Archi: La verdad si fue un largo y sinuoso camino como dice Paul McCartney, imagínate: “Ponte Punk” fue la primer canción que sacamos del disco y salió en marzo del 2019, la grabamos en enero del mismo año. La idea era grabar Mazunte 2016 en mayo para que saliera en noviembre, pero "Gordito" se salió de la banda, se retrasó todo y además lo grabamos en su casa y justo, mientras empezamos todo esto, inició una construcción, entonces solo podíamos grabar después de las 7, pero hasta antes de las 11, porque ahí vive más gente. Se volvió super largo y tedioso el proceso, yo me iba a su casa a grabar unas cosas a las 8, salía a las 11 y pues no podía grabar tantas cosas, fue muy largo, pero eso fue en la grabación, luego empezamos lo de la mezcla, ahí estuvo chido porque entró el "Woody" que es el nuevo bataco y nos ayudó mucho a que sonara mucho mejor.
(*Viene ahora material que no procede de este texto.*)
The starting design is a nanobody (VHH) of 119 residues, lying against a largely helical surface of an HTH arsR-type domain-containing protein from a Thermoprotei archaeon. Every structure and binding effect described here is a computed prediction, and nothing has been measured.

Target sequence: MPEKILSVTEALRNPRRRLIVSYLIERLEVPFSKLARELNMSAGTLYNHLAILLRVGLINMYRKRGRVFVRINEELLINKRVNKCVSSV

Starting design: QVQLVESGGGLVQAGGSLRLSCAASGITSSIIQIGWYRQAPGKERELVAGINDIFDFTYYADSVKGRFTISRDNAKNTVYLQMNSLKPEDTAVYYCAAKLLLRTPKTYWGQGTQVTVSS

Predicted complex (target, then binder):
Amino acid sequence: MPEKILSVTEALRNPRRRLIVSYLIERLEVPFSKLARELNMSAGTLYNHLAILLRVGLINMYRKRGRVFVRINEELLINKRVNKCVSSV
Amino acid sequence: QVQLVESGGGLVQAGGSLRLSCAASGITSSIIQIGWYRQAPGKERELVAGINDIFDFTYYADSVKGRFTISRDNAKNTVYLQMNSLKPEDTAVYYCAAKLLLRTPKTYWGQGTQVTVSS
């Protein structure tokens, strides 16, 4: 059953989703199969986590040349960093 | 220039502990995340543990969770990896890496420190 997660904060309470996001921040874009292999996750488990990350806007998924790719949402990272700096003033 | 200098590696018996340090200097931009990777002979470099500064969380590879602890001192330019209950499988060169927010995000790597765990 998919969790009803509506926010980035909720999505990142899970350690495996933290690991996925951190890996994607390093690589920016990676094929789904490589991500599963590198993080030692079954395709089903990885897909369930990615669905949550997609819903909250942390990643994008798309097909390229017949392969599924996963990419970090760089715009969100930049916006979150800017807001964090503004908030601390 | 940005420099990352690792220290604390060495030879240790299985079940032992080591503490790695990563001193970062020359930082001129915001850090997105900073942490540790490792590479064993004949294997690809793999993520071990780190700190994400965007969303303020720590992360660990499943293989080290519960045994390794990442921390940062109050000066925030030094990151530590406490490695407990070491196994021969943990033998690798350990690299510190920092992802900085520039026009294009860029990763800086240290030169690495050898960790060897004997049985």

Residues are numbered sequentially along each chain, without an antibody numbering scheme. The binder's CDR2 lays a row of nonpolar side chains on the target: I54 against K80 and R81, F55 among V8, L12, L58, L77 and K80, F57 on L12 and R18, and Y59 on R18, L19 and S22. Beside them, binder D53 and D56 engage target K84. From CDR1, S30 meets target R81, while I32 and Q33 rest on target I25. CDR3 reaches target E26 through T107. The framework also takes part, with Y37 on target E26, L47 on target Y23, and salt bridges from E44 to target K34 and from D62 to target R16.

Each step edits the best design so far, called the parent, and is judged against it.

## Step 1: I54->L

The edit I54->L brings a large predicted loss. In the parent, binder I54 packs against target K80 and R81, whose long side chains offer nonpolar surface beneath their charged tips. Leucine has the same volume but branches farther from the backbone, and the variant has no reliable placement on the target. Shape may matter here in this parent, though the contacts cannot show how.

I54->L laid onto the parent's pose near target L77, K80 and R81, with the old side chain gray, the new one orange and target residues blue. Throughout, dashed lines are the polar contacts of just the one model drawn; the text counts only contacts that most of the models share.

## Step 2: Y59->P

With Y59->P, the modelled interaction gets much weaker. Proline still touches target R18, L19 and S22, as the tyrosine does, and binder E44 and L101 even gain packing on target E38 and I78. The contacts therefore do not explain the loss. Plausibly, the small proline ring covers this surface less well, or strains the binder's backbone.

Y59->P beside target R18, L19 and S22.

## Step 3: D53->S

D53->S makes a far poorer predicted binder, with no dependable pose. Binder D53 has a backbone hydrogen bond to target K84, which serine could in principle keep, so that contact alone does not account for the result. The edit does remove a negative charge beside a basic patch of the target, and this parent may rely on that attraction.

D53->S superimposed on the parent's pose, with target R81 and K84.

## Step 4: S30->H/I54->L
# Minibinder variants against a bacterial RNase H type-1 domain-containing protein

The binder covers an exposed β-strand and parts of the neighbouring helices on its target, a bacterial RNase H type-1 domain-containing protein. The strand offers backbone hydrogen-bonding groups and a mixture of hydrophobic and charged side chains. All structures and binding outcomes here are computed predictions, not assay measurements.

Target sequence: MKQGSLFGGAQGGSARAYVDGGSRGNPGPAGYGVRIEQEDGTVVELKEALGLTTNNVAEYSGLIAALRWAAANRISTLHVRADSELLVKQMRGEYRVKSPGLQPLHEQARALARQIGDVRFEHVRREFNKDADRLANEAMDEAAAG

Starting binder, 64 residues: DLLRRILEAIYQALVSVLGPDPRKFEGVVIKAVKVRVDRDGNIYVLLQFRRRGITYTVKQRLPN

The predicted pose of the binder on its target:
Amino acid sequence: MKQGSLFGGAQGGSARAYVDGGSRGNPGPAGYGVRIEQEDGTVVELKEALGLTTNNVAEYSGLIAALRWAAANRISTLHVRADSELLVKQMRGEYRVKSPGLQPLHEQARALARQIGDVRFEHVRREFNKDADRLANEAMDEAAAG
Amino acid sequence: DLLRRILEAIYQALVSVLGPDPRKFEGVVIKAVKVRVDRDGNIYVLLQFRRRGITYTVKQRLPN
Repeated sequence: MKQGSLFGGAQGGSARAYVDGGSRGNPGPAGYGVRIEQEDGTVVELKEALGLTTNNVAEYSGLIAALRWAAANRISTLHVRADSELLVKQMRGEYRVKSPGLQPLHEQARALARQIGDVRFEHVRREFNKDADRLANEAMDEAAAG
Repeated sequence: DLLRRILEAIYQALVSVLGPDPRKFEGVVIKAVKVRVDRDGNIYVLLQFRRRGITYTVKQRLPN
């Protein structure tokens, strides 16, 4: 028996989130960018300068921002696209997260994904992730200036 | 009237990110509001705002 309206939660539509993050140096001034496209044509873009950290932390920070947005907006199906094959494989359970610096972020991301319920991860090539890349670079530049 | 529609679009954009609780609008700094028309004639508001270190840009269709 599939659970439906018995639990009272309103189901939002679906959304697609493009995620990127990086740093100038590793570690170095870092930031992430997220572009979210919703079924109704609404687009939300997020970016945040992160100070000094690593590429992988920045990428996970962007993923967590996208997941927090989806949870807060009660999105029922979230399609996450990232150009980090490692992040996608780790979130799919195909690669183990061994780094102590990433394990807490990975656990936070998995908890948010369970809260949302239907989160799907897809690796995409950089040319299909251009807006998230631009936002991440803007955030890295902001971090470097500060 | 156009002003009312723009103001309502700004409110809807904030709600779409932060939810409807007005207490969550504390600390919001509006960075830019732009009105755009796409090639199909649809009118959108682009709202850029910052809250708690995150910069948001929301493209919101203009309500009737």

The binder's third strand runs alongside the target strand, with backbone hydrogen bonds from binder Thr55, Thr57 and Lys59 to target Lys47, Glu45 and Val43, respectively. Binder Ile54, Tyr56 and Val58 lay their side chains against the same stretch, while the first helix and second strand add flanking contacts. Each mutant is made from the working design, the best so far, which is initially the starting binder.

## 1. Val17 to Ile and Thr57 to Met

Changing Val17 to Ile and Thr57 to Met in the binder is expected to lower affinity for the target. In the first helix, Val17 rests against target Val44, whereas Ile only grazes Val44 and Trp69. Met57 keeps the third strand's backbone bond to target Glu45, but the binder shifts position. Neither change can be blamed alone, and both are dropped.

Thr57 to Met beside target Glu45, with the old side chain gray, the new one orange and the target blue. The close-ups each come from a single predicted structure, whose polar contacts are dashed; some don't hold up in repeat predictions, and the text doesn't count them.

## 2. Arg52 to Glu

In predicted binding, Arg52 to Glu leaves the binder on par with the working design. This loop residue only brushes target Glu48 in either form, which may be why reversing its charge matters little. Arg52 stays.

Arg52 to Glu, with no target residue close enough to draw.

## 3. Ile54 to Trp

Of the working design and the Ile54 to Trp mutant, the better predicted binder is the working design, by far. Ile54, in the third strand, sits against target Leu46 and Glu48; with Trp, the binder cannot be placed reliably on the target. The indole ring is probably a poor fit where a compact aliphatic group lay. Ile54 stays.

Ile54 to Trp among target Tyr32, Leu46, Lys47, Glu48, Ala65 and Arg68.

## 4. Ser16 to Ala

Teníamos todo para que el disco saliera el 20 de marzo de este año, pero se vino la pandemia. Tuvimos que retrasar todo al final, yo creo que nos salió mejor porque pudimos darle mucho mejor promoción e intención a todo lo que podíamos hacer. Siento que en marzo, como teníamos ya la gira encima, íbamos a estar medio apresurados ¿sabes? Pero al final parece ser que todo va a estar mejor porque justo vamos a poder hacer más cosas con el disco, con la pandemia habíamos perdido nuestra fuente principal de ingresos y financiamiento que son los shows y ya no íbamos a tener dinero para hacer nada, pero entró Devil In The Woods y nos empezó a apoyar, pudimos sacar el video de “Perdidos en Pantitlán” que es casi una película y también lo que estamos haciendo es la promo del show del 10 de octubre que también va a ser como otra película.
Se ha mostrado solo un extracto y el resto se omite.